**WORK INSTRUCTION**
Below are records; output all of them exactly.

**DATA EXCERPTS**
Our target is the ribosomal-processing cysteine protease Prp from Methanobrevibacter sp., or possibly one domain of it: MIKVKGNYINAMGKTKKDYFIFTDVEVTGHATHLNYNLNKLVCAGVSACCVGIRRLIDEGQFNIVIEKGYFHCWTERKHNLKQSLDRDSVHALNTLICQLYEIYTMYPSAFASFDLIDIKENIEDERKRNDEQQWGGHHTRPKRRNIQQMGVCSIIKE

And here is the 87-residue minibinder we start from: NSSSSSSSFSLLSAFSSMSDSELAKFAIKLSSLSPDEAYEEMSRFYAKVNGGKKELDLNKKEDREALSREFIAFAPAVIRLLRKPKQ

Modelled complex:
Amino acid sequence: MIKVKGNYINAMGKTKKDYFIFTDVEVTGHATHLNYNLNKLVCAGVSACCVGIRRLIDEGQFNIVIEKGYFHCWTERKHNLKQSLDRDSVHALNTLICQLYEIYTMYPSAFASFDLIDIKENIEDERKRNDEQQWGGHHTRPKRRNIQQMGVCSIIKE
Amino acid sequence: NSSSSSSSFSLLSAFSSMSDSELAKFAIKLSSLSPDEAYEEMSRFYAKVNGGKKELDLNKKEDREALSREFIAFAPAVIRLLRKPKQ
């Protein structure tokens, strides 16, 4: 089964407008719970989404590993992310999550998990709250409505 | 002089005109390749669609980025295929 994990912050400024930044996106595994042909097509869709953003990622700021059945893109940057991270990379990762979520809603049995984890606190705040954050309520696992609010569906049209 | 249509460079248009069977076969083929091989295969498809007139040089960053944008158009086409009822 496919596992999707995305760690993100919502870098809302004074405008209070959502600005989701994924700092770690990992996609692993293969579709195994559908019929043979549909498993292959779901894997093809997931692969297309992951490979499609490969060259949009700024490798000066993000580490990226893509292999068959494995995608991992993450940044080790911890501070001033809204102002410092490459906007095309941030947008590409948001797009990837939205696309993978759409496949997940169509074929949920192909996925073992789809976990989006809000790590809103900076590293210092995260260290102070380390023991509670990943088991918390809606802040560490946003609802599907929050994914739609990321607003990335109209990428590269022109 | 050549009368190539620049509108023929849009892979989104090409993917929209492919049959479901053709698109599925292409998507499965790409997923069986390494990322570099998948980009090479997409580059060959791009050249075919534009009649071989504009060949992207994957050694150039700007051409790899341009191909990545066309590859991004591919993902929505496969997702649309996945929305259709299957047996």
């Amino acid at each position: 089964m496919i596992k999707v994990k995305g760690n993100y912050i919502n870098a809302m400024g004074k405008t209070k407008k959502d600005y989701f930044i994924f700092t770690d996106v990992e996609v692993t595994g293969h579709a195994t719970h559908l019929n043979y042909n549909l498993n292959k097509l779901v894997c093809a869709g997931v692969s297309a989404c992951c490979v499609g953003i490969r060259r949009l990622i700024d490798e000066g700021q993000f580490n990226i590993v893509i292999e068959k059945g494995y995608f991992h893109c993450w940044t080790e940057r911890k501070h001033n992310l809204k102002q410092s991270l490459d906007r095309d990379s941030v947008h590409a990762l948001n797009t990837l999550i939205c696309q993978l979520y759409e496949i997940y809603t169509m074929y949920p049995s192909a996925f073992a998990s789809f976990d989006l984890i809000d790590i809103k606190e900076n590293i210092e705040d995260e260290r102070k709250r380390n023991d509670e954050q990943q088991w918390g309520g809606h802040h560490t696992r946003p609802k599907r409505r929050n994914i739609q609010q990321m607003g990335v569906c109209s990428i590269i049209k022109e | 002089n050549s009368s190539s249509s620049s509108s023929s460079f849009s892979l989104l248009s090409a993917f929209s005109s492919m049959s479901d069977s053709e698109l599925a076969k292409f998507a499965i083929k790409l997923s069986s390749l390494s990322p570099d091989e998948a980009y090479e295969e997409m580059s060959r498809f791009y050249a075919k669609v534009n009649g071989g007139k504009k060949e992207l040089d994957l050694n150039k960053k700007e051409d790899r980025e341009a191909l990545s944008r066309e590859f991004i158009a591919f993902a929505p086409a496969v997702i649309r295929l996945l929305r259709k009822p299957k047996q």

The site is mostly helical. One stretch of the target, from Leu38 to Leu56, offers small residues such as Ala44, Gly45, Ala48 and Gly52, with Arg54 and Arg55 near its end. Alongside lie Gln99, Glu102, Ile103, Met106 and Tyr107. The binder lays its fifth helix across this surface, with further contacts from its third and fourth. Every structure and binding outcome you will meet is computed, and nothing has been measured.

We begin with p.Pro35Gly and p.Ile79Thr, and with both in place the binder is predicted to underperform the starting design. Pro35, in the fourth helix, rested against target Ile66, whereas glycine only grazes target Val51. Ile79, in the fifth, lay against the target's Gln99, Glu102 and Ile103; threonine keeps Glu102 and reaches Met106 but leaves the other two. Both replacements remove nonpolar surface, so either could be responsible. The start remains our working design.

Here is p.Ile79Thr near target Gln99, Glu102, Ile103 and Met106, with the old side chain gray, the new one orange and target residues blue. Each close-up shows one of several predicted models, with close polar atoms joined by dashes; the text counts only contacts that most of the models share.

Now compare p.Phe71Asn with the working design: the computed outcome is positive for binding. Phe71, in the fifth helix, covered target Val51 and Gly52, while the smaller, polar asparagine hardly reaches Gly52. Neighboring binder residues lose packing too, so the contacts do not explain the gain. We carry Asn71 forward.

**TASK OUTPUT**
Our target is the ribosomal-processing cysteine protease Prp from Methanobrevibacter sp., or possibly one domain of it: MIKVKGNYINAMGKTKKDYFIFTDVEVTGHATHLNYNLNKLVCAGVSACCVGIRRLIDEGQFNIVIEKGYFHCWTERKHNLKQSLDRDSVHALNTLICQLYEIYTMYPSAFASFDLIDIKENIEDERKRNDEQQWGGHHTRPKRRNIQQMGVCSIIKE

And here is the 87-residue minibinder we start from: NSSSSSSSFSLLSAFSSMSDSELAKFAIKLSSLSPDEAYEEMSRFYAKVNGGKKELDLNKKEDREALSREFIAFAPAVIRLLRKPKQ

Modelled complex:
Amino acid sequence: MIKVKGNYINAMGKTKKDYFIFTDVEVTGHATHLNYNLNKLVCAGVSACCVGIRRLIDEGQFNIVIEKGYFHCWTERKHNLKQSLDRDSVHALNTLICQLYEIYTMYPSAFASFDLIDIKENIEDERKRNDEQQWGGHHTRPKRRNIQQMGVCSIIKE
Amino acid sequence: NSSSSSSSFSLLSAFSSMSDSELAKFAIKLSSLSPDEAYEEMSRFYAKVNGGKKELDLNKKEDREALSREFIAFAPAVIRLLRKPKQ
């Protein structure tokens, strides 16, 4: 089964407008719970989404590993992310999550998990709250409505 | 002089005109390749669609980025295929 994990912050400024930044996106595994042909097509869709953003990622700021059945893109940057991270990379990762979520809603049995984890606190705040954050309520696992609010569906049209 | 249509460079248009069977076969083929091989295969498809007139040089960053944008158009086409009822 496919596992999707995305760690993100919502870098809302004074405008209070959502600005989701994924700092770690990992996609692993293969579709195994559908019929043979549909498993292959779901894997093809997931692969297309992951490979499609490969060259949009700024490798000066993000580490990226893509292999068959494995995608991992993450940044080790911890501070001033809204102002410092490459906007095309941030947008590409948001797009990837939205696309993978759409496949997940169509074929949920192909996925073992789809976990989006809000790590809103900076590293210092995260260290102070380390023991509670990943088991918390809606802040560490946003609802599907929050994914739609990321607003990335109209990428590269022109 | 050549009368190539620049509108023929849009892979989104090409993917929209492919049959479901053709698109599925292409998507499965790409997923069986390494990322570099998948980009090479997409580059060959791009050249075919534009009649071989504009060949992207994957050694150039700007051409790899341009191909990545066309590859991004591919993902929505496969997702649309996945929305259709299957047996």
């Amino acid at each position: 089964m496919i596992k999707v994990k995305g760690n993100y912050i919502n870098a809302m400024g004074k405008t209070k407008k959502d600005y989701f930044i994924f700092t770690d996106v990992e996609v692993t595994g293969h579709a195994t719970h559908l019929n043979y042909n549909l498993n292959k097509l779901v894997c093809a869709g997931v692969s297309a989404c992951c490979v499609g953003i490969r060259r949009l990622i700024d490798e000066g700021q993000f580490n990226i590993v893509i292999e068959k059945g494995y995608f991992h893109c993450w940044t080790e940057r911890k501070h001033n992310l809204k102002q410092s991270l490459d906007r095309d990379s941030v947008h590409a990762l948001n797009t990837l999550i939205c696309q993978l979520y759409e496949i997940y809603t169509m074929y949920p049995s192909a996925f073992a998990s789809f976990d989006l984890i809000d790590i809103k606190e900076n590293i210092e705040d995260e260290r102070k709250r380390n023991d509670e954050q990943q088991w918390g309520g809606h802040h560490t696992r946003p609802k599907r409505r929050n994914i739609q609010q990321m607003g990335v569906c109209s990428i590269i049209k022109e | 002089n050549s009368s190539s249509s620049s509108s023929s460079f849009s892979l989104l248009s090409a993917f929209s005109s492919m049959s479901d069977s053709e698109l599925a076969k292409f998507a499965i083929k790409l997923s069986s390749l390494s990322p570099d091989e998948a980009y090479e295969e997409m580059s060959r498809f791009y050249a075919k669609v534009n009649g071989g007139k504009k060949e992207l040089d994957l050694n150039k960053k700007e051409d790899r980025e341009a191909l990545s944008r066309e590859f991004i158009a591919f993902a929505p086409a496969v997702i649309r295929l996945l929305r259709k009822p299957k047996q």

The site is mostly helical. One stretch of the target, from Leu38 to Leu56, offers small residues such as Ala44, Gly45, Ala48 and Gly52, with Arg54 and Arg55 near its end. Alongside lie Gln99, Glu102, Ile103, Met106 and Tyr107. The binder lays its fifth helix across this surface, with further contacts from its third and fourth. Every structure and binding outcome you will meet is computed, and nothing has been measured.

We begin with p.Pro35Gly and p.Ile79Thr, and with both in place the binder is predicted to underperform the starting design. Pro35, in the fourth helix, rested against target Ile66, whereas glycine only grazes target Val51. Ile79, in the fifth, lay against the target's Gln99, Glu102 and Ile103; threonine keeps Glu102 and reaches Met106 but leaves the other two. Both replacements remove nonpolar surface, so either could be responsible. The start remains our working design.

Here is p.Ile79Thr near target Gln99, Glu102, Ile103 and Met106, with the old side chain gray, the new one orange and target residues blue. Each close-up shows one of several predicted models, with close polar atoms joined by dashes; the text counts only contacts that most of the models share.

Now compare p.Phe71Asn with the working design: the computed outcome is positive for binding. Phe71, in the fifth helix, covered target Val51 and Gly52, while the smaller, polar asparagine hardly reaches Gly52. Neighboring binder residues lose packing too, so the contacts do not explain the gain. We carry Asn71 forward.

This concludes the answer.